Force Majeure: avalanches, deconstruction, and clean slates

At the outset, Ruben Östlund’s Force Majeure enraptures the viewer in the idyllic. A vacation in the French Alps taken by the perfect family: they weave and bob skiing down a hill in elegant athleticism; later, they take naps together in bed, and enjoy the pristine containment of harmony in their hotel room. Perhaps the only tension at this point is that the father Tomas works too much, but even when he is caught checking his phone it’s a laughing matter easily brushed off. They are an almost annoyingly model European family, befit for the fake photos in Ikea catalogs or the filler image in a new picture frame. But where Force Majeure starts us is far from where it will venture, and much like its vacationing family the viewer will be left rattled in a curious, awkward, even funny drama as twisty as slaloms down a snowy mountain.

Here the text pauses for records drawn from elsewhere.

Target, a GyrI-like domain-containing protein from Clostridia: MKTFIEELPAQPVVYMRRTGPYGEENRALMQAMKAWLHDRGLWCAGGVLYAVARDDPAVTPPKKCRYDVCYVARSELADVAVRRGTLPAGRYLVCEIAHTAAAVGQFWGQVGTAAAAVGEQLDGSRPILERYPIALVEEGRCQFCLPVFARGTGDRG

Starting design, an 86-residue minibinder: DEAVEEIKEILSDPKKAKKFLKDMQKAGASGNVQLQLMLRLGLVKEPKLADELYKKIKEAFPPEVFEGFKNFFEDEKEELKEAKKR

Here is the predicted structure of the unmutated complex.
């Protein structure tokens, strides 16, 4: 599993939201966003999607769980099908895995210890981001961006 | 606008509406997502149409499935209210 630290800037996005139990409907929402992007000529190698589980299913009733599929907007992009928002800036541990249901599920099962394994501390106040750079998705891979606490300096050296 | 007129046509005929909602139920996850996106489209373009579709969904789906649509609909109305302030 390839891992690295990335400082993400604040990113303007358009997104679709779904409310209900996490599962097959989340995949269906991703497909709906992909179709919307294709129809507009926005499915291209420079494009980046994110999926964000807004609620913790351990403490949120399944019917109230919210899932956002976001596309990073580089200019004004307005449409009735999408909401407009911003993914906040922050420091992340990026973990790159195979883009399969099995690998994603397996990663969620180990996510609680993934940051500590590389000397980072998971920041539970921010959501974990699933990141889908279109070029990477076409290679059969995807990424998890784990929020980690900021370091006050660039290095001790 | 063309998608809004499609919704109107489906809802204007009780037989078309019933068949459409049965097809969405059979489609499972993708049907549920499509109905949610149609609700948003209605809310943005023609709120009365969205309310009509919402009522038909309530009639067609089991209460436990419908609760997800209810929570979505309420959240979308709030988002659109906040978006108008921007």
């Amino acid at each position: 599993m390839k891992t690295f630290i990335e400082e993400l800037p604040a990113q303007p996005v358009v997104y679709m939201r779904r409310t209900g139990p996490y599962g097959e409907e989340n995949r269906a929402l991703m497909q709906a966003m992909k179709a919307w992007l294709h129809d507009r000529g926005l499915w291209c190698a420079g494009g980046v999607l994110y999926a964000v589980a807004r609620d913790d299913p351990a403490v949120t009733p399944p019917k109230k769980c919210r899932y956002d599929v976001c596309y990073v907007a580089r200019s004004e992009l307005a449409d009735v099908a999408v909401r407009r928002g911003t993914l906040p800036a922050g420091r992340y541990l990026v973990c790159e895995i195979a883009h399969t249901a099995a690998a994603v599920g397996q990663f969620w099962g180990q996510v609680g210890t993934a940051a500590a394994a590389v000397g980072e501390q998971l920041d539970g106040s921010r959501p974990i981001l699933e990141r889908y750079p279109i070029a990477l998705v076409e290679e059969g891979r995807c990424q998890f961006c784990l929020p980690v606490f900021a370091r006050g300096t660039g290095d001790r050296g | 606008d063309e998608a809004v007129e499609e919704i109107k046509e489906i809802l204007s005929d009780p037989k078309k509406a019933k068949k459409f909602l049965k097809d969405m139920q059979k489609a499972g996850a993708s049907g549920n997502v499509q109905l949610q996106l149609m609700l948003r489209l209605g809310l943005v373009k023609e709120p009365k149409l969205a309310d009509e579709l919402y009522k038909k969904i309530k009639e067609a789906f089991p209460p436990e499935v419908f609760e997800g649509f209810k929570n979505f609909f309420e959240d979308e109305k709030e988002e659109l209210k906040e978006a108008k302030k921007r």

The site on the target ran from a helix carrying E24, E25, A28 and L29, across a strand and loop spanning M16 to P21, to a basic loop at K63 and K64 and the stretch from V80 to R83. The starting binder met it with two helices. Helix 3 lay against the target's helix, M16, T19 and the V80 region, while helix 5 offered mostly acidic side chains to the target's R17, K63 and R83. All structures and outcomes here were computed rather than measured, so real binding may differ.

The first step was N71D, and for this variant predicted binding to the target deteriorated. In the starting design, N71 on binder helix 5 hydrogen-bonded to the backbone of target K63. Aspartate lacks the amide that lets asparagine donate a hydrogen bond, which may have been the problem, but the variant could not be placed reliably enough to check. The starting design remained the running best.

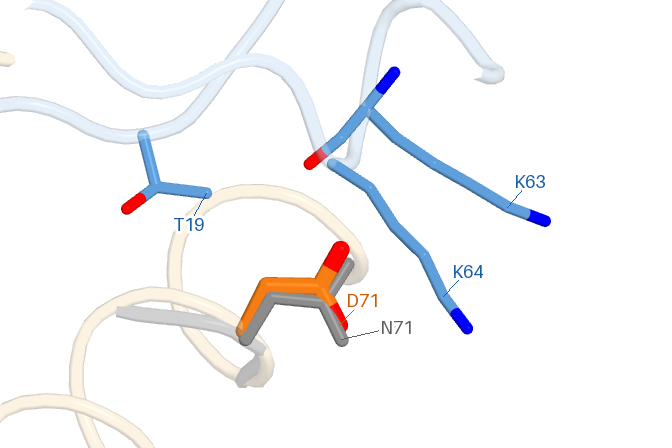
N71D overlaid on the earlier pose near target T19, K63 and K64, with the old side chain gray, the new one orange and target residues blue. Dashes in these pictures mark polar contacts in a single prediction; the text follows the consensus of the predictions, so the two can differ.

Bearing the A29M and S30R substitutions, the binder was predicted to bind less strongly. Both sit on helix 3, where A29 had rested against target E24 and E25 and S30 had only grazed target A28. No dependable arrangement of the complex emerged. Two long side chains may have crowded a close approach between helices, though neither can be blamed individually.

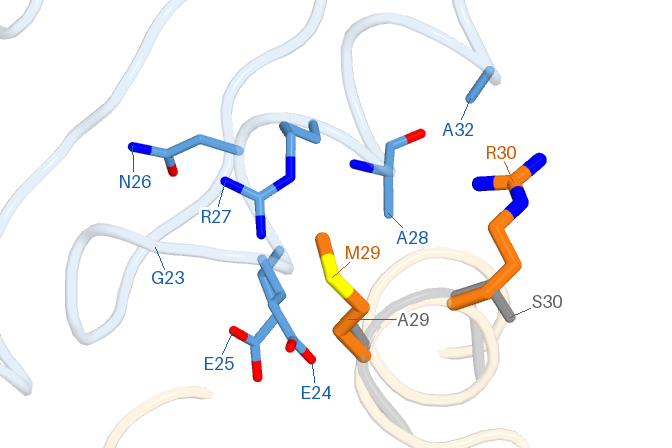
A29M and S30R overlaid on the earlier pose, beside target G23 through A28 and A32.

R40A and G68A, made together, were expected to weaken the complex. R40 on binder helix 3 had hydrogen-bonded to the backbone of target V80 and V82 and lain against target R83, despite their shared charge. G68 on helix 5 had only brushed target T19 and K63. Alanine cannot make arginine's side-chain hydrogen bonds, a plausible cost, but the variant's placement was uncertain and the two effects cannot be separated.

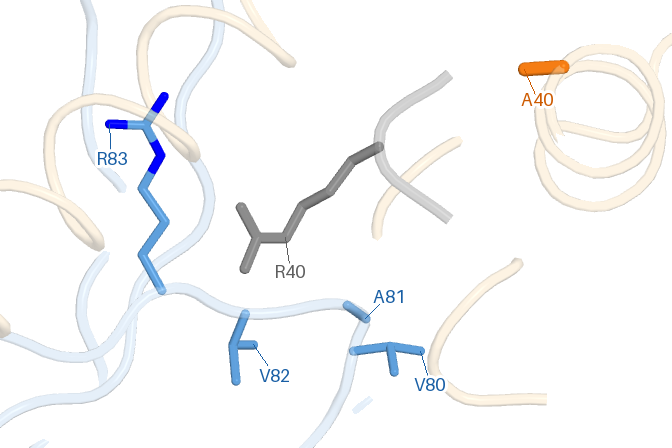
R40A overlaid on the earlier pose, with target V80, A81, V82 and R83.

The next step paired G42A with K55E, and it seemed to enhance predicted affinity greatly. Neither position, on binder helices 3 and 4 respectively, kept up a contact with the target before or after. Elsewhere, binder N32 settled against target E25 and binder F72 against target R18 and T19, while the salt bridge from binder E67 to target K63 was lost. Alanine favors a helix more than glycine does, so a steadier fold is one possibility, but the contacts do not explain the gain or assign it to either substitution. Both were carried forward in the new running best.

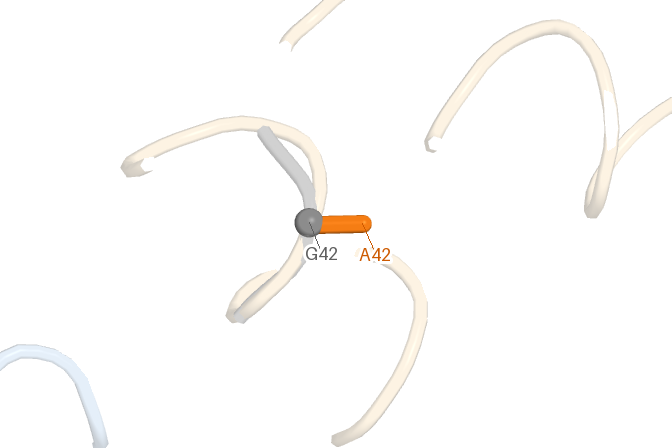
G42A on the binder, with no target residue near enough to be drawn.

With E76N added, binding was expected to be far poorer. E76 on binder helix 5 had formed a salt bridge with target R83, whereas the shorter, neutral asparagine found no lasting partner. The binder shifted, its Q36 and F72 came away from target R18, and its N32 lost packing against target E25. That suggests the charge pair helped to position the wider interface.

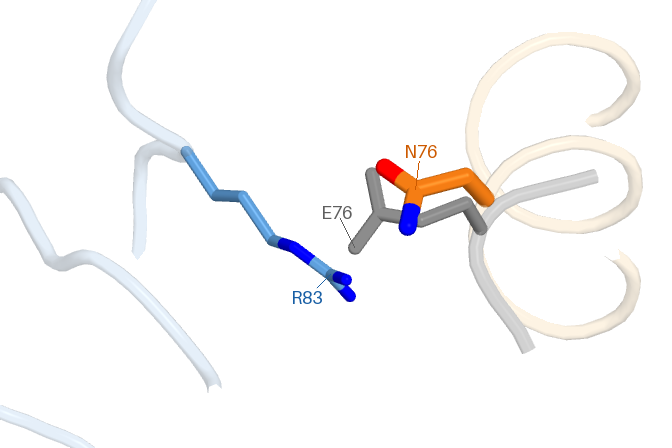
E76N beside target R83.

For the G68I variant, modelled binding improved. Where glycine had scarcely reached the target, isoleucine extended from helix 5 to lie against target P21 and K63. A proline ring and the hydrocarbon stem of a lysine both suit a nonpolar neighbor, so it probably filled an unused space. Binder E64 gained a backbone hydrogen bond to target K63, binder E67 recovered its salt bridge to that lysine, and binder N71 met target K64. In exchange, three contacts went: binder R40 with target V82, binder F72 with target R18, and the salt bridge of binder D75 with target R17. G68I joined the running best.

Their second day’s experience is the major crux of this narrative. They are at a restaurant in the hotel. They sit at a table outside, admiring the Alps in full view, when a controlled avalanche begins its long tumble down the mountain. Tomas assures them that it is fine and that it happens all the time. But when the avalanche quickens its pace the closer it gets, and the mounds of monstrous snow heighten to a wall of white, the family fearfully realizes that perhaps this one is different. As the avalanche nears, people at the tables run screaming and rush around for cover. Ebba, the mother, and her children hide under the table in the last possible moments. The final glimpse, as the snow hits in complete whiteout, reveals Tomas running away from his wife and kids, pushing against other people in a frantic, as he exits out of view. What follows is a strange, sometimes hilarious, though often tense vacation. Ebba recounts the scenario to their various friends, in awkward conversations, and several times argues with Tomas who denies the reality of leaving his family behind, putting their marriage into crisis.

Doodle drawing for film blog review of Force Majeure. By Luke Bartolomeo.

…the viewer will be left rattled in a curious, awkward, even funny drama…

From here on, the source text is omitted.